Therapeutische doelen

  • Verbetering van de symptomatologie
  • Verbetering van de prognose

Therapie aanbevelingen

  • Chemotherapeutische middelen worden gebruikt. Ze zijn effectief in beide plaveiselcelcarcinoom en adenocarcinoom.
  • Zie ook onder “Verder therapie'.

Indicaties voor de volgende vormen van chemotherapie:

Adjuvante chemotherapie

Adjuvante chemotherapie (ondersteunende behandelmaatregel om het terugvalpercentage te verminderen en zo de kans op genezing te vergroten) levert alleen in combinatie met een radiotherapie (radiotherapie) een voordeel (radiochemotherapie, RCTX) op op:

  • Het progressievrije interval (periode zonder progressie van de tumor).
  • Het lokale recidiefpercentage (recidief in het gebied van de geopereerde borst of borst muur, huidof oksel).
  • De overlevingstijd

Standaard is monotherapie met cisplatine​ Het verhoogt de stralingsgevoeligheid van tumorcellen (zogenaamde radiosensibilisator) (zie verder therapie: radiotherapie).

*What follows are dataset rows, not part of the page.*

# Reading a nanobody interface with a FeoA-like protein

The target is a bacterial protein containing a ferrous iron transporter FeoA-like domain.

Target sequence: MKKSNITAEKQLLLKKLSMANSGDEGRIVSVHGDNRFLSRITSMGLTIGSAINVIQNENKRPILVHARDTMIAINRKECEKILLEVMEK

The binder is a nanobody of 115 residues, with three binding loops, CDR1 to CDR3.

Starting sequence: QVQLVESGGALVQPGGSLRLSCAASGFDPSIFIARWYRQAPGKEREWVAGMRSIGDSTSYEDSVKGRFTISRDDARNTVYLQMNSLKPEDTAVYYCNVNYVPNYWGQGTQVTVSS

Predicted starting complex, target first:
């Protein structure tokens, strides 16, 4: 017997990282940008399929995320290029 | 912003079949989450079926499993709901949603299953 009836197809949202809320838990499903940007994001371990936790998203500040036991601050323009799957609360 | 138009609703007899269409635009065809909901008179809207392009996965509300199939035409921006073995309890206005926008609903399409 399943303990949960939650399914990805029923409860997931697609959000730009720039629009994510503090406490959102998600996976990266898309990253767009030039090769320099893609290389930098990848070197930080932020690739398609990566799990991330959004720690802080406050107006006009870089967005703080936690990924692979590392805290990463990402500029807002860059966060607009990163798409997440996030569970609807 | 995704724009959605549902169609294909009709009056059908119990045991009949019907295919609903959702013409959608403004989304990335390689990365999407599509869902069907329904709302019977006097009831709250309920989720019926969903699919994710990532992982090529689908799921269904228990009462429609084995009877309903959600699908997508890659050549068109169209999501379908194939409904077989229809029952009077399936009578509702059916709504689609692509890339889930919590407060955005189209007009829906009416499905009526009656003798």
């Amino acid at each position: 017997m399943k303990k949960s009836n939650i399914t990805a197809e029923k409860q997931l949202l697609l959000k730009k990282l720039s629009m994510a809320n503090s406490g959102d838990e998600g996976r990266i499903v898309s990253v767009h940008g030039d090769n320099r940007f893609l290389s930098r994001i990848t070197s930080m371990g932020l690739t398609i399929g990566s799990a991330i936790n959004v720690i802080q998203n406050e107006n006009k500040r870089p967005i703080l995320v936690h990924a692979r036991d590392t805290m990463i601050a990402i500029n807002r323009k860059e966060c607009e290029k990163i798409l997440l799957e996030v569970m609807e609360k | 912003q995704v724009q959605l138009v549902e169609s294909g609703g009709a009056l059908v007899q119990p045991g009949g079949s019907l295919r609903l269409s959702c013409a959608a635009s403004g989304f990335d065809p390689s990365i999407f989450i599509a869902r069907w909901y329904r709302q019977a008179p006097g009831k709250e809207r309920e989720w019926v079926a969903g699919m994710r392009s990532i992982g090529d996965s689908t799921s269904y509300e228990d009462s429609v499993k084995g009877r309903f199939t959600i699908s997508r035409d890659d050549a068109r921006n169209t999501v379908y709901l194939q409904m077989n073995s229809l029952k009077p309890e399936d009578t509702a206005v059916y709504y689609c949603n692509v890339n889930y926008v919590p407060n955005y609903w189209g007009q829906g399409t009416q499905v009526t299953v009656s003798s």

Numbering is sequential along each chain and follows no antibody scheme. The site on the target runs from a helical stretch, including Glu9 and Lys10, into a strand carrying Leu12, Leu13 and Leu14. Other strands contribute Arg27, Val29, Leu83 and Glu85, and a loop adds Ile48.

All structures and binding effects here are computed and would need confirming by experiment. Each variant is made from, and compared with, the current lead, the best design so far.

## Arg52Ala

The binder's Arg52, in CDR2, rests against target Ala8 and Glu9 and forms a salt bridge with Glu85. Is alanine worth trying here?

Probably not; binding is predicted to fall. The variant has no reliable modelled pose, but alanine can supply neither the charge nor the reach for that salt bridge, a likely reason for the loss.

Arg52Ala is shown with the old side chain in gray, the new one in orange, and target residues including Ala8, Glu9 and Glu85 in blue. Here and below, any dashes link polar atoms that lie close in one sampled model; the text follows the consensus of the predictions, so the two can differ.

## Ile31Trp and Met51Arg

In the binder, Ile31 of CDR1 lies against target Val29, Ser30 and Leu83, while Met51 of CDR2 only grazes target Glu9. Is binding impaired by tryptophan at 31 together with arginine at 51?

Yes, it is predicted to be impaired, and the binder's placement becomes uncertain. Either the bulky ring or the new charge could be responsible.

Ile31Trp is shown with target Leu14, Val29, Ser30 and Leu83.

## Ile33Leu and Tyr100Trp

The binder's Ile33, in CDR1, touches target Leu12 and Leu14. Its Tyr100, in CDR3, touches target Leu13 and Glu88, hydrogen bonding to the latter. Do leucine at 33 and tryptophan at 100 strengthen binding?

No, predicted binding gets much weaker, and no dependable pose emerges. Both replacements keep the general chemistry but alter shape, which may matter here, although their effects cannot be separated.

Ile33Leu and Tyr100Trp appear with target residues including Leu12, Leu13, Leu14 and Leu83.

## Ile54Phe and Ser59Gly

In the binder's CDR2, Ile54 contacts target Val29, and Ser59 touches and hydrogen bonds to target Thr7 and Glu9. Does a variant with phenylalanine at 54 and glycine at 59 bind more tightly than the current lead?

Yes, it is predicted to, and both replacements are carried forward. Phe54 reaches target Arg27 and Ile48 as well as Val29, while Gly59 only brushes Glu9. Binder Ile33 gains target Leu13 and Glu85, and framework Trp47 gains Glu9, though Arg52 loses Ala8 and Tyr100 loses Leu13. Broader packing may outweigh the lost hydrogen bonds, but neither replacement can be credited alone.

Neoadjuvante chemotherapie (NACT; chemotherapie voorafgaand aan chirurgische behandeling): platinabevattend, interval-verkort (<14 dagen), dosis-geïntensiveerd kan de operabiliteit verbeteren door tumorinkrimping en metastasen naar lymfeklieren verminderen:

  • In fase FIGO IB2-IIB
  • In het geval van pretherapeutisch geïdentificeerd risicofactoren, bijv .:
    • Bulky ziekte (tumor> 4 cm).
    • Hemangiose carcinomatosa
    • Lymfangiose carcinomatosa
    • Vermoedelijke positieve lymfeklieren

Opmerking: het voordeel op ziektevrij interval en overleving is momenteel controversieel.

Een meta-analyse uit 2013 liet geen enkele verbetering zien in progressievrije overleving of algehele overleving met neoadjuvans chemotherapie (NACT) in fasen IB1 tot IIA. In een andere studie met patiënten in stadia B2, IIA of IIB, toonden de resultaten van primaire gecombineerde radiochemotherapie (RCTX) versus NACT voor ziektevrije overleving (DFS) geen significant verschil (mediane follow-up: 58.5 maanden): 69.3% voor NACT versus 76.7% voor RCTX (p = 0.038).

Palliatieve chemotherapie

Palliatief chemotherapie (verschillende enkelvoudige en / of combinatietherapieën) is geïndiceerd voor recidieven (tumorrecidief) die noch chirurgisch noch met radiotherapie​ Cervicaal carcinoom is echter relatief ongevoelig voor chemotherapeutische middelen. Succespercentages van ongeveer 20% kunnen worden verwacht met monotherapie en ongeveer 40% met polychemotherapie.